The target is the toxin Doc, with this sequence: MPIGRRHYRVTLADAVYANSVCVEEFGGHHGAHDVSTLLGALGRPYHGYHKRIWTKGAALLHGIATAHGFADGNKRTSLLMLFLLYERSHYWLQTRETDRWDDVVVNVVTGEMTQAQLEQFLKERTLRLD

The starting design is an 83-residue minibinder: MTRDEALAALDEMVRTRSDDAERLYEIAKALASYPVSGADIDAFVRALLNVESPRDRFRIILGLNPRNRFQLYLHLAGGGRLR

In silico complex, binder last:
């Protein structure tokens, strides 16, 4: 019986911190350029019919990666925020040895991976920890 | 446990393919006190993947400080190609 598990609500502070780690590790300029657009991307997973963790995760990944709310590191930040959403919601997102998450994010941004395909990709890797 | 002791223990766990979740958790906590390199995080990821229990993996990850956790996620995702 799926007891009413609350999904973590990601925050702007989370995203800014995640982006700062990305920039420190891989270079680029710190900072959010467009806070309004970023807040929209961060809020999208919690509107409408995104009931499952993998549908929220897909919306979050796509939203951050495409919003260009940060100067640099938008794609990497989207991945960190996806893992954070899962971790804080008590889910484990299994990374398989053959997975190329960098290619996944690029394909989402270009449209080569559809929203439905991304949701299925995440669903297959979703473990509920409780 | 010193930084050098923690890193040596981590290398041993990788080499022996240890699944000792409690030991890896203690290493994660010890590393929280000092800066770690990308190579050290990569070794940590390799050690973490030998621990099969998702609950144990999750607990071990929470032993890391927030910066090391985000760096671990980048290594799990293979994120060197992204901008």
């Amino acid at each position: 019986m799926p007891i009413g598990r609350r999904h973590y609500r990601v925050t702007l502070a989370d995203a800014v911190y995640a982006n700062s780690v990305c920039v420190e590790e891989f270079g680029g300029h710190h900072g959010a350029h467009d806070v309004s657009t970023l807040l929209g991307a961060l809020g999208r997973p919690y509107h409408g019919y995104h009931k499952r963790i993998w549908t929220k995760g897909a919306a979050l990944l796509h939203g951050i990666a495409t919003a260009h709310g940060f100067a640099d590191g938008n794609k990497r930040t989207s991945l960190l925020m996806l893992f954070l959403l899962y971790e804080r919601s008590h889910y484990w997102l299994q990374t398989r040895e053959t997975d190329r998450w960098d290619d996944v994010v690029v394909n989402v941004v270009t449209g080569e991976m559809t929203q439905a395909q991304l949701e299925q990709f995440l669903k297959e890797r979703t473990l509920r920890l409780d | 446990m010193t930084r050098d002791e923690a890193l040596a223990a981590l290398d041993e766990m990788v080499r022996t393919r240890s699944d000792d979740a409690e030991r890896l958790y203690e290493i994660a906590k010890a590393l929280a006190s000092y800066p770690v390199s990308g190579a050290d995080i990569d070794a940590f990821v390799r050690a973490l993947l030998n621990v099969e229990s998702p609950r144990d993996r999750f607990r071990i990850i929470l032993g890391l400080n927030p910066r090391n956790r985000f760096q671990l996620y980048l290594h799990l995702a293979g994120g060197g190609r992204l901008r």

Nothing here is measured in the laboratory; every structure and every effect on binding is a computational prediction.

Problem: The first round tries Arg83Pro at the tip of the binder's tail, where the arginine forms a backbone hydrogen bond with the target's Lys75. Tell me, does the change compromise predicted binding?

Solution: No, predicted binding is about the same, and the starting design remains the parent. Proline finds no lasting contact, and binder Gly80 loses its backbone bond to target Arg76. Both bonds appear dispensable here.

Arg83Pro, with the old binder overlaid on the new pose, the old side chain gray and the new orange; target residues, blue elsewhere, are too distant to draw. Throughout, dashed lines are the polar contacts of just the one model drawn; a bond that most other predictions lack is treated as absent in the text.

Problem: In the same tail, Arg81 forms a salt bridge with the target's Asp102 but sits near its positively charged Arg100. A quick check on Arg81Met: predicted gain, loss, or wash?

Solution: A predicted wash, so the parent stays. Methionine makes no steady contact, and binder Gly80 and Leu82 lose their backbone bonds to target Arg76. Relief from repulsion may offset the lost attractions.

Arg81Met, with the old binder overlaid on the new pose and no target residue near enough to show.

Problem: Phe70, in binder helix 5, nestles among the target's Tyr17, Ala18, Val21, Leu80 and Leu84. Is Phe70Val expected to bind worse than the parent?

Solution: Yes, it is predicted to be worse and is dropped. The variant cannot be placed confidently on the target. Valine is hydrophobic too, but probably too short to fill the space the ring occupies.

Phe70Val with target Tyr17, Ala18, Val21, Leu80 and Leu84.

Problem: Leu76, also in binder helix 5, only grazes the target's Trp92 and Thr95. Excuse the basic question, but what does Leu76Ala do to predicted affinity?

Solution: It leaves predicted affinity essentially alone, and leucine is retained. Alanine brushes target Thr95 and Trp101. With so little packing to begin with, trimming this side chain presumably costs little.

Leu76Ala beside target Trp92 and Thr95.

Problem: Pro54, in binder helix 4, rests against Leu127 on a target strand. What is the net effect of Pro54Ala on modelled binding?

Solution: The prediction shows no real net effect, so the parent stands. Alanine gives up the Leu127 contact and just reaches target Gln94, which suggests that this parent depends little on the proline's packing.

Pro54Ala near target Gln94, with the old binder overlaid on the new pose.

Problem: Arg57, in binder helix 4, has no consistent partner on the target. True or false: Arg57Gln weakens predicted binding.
┄┄┄┄┄┄┄┄┄┄
Assignment – Beginning with the line holding "Nothing here is" and ending with the line holding "Problem: The first", write out the stretch of material above exactly; add no further lines.

Your response –
Nothing here is measured in the laboratory; every structure and every effect on binding is a computational prediction.

Problem: The first round tries Arg83Pro at the tip of the binder's tail, where the arginine forms a backbone hydrogen bond with the target's Lys75. Tell me, does the change compromise predicted binding?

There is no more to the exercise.